Thanks for the reminders of all the things that drive us crazy.
Carrie Strickler
26. DyslexicSquirrel
I thought of something else-- The prevalent use of chat speak and the fact that a lot of people my age (and younger) don't see a difference between that and actual English. Why? Why for the love of God?

And run on sentances, that's another one. I went to high school with a guy who rote an entire paper with no punctuation save for a period at the end. I don't know how my teacher got through reading it. I would have stabbed myself in the eye.

Or, how about, not capitalizing things that should be capitalized. Last time I checked, you were not e.e. cummings!
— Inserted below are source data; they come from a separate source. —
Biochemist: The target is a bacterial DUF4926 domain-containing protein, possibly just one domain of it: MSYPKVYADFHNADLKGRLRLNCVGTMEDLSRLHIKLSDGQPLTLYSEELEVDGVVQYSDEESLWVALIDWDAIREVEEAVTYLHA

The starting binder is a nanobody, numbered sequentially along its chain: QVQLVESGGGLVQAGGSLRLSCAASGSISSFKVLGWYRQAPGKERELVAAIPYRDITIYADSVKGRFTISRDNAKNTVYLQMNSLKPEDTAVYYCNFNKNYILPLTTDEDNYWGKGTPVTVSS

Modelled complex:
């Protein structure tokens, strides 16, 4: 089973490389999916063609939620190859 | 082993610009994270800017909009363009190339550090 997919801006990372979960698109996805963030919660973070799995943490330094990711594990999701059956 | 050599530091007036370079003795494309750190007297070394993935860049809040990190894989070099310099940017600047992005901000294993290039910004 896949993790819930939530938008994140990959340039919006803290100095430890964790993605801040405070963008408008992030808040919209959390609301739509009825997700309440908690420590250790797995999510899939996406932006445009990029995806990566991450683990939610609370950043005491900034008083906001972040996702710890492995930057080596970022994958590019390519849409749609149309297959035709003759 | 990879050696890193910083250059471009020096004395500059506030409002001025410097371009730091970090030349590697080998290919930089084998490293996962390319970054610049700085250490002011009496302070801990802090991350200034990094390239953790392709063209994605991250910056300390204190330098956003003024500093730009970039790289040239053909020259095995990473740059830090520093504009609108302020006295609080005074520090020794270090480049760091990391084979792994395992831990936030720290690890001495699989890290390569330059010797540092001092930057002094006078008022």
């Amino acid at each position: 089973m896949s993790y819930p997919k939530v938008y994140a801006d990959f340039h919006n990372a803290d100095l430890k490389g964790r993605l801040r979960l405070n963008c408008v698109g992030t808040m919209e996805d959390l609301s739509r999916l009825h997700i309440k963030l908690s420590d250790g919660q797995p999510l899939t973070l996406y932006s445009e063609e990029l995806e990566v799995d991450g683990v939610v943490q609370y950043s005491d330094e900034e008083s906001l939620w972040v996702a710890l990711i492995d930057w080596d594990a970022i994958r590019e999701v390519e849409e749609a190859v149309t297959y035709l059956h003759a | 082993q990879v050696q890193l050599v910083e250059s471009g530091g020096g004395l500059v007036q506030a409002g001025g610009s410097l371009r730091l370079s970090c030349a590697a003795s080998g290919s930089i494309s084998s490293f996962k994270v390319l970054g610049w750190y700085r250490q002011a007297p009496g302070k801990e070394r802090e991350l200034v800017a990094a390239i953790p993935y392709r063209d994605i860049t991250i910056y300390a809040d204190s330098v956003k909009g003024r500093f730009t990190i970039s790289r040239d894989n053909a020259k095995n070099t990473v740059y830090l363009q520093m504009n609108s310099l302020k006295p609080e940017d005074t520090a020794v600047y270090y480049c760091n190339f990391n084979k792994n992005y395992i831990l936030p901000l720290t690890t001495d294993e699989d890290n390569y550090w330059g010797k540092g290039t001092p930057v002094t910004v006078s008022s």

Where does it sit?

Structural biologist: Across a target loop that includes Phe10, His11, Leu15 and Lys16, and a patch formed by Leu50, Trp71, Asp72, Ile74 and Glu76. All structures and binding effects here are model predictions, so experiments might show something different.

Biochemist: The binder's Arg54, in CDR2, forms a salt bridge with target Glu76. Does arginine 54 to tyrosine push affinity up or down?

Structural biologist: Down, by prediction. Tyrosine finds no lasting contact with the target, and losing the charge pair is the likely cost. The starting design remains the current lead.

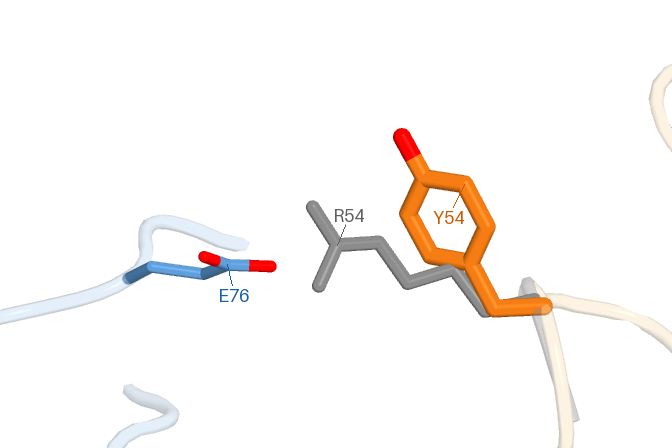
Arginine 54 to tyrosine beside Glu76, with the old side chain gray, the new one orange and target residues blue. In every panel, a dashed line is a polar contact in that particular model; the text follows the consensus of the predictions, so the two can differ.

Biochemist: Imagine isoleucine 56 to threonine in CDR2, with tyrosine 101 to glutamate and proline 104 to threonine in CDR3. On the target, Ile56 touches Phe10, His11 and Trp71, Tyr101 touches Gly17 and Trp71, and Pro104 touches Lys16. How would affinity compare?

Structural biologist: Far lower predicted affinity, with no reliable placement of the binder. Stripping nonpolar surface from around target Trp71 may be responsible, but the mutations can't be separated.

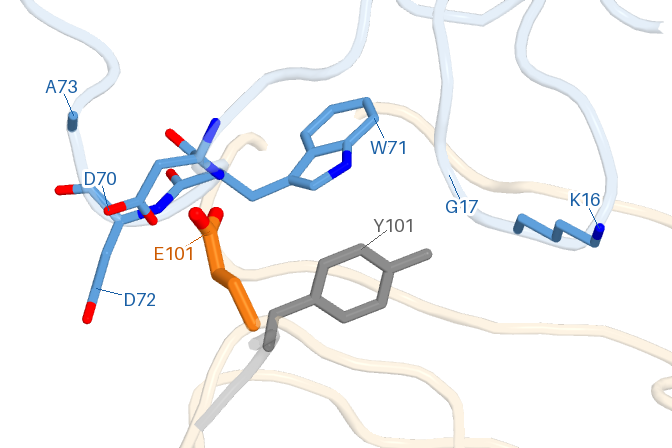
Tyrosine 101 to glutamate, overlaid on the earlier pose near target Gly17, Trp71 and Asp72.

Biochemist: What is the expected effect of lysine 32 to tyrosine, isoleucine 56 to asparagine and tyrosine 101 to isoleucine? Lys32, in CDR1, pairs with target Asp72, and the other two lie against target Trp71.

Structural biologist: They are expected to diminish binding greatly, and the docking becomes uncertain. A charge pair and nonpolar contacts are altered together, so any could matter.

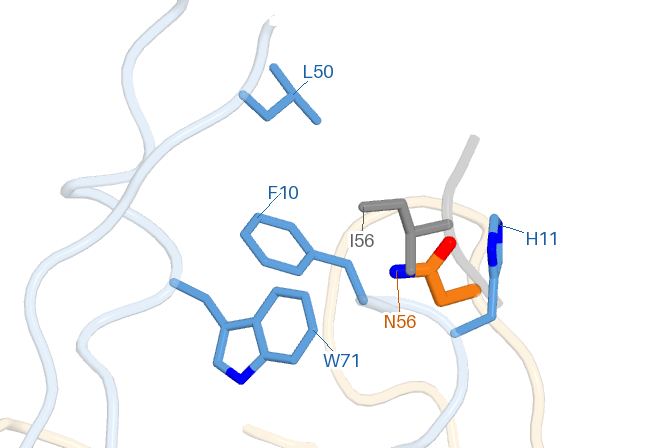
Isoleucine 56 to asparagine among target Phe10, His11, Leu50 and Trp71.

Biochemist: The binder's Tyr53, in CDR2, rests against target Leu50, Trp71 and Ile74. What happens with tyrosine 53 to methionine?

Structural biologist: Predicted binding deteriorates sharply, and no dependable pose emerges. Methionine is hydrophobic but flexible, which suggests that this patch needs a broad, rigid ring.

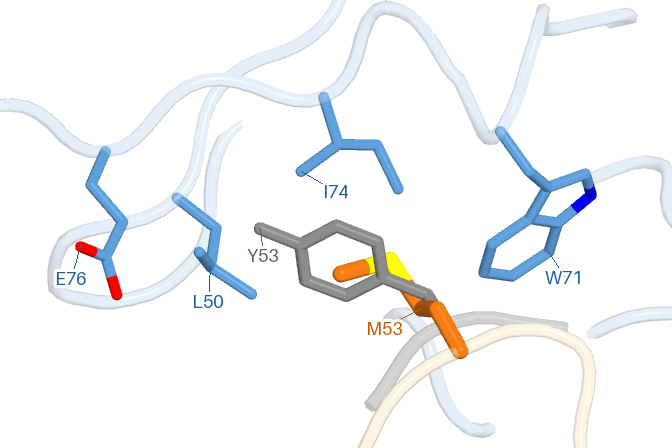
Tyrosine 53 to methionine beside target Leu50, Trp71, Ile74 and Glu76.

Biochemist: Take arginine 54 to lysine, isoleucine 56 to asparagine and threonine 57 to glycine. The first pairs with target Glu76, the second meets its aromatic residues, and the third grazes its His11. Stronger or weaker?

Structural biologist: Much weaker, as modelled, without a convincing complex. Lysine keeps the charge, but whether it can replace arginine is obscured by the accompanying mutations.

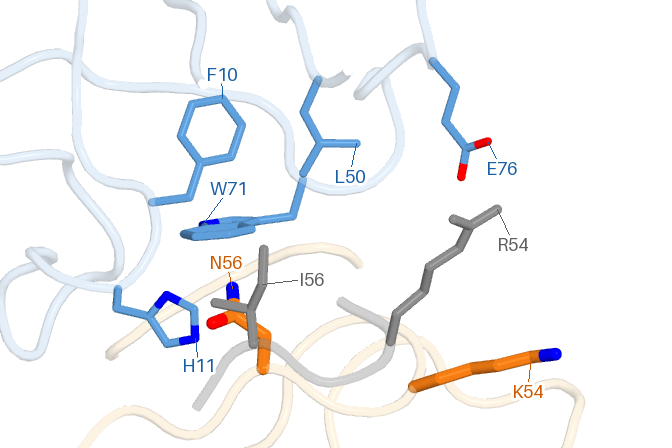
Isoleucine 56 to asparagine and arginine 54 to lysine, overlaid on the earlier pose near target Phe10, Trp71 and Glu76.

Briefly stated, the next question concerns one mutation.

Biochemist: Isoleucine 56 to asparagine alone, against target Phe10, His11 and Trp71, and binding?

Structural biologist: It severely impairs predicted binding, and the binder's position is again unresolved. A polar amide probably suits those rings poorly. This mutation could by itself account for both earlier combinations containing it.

Perhaps it's because I went to Catholic school (nuns are scary!), but I was shocked when I got to high school (I switched to public school after 8th grade) and a friend of mine who was in honors English had to ask me to define "stealthy" after I used it in a conversation. I've actually been looked down on as being snobby or stuck up becasue I have a somewhat large vocabulary. What is wrong with society these days?
MK Chester
27. Allen
"Decimate" is an English word, not a Latin word. The Latin decimatio meant the practice of taking a 10th. It was usually used for taxes, but also for the brutal practice of punishing allegedly cowardly troops.

It was used in English for the practice of taking one-tenth of grain crops to support the Church, but that use became obsolete by the 17th century. There's scarce evidence "decimation" ever meant to kill exactly one-tenth of an army in English. The OED provides examples that the destructive sense of a nearly complete obliteration or destruction is close to 400 years old. It's difficult to find instances of the allegedly "correct" use of decimation outside of people peeving about the meaning, except in the very occasional history of Rome (it was never a wide-spread practice). If you use "decimate" to mean exactly a tenth, without further explanation, you'll confuse the majority of speakers of English. Actually, it's hard to see how that meaning would ever be useful.

The insistence that only the original Roman word is the correct meaning is part of a class of errors called "etymological fallacies", the idea that to find the real meaning of the word you have to go back to the original use of the word, sometimes centuries ago, other times in a completely different language. English is full of latinate words that mean things far different than their root words. It really shows the complete inconsistency of prescriptivists, and their ability to pick out isolated examples while ignoring the large number of similar cases.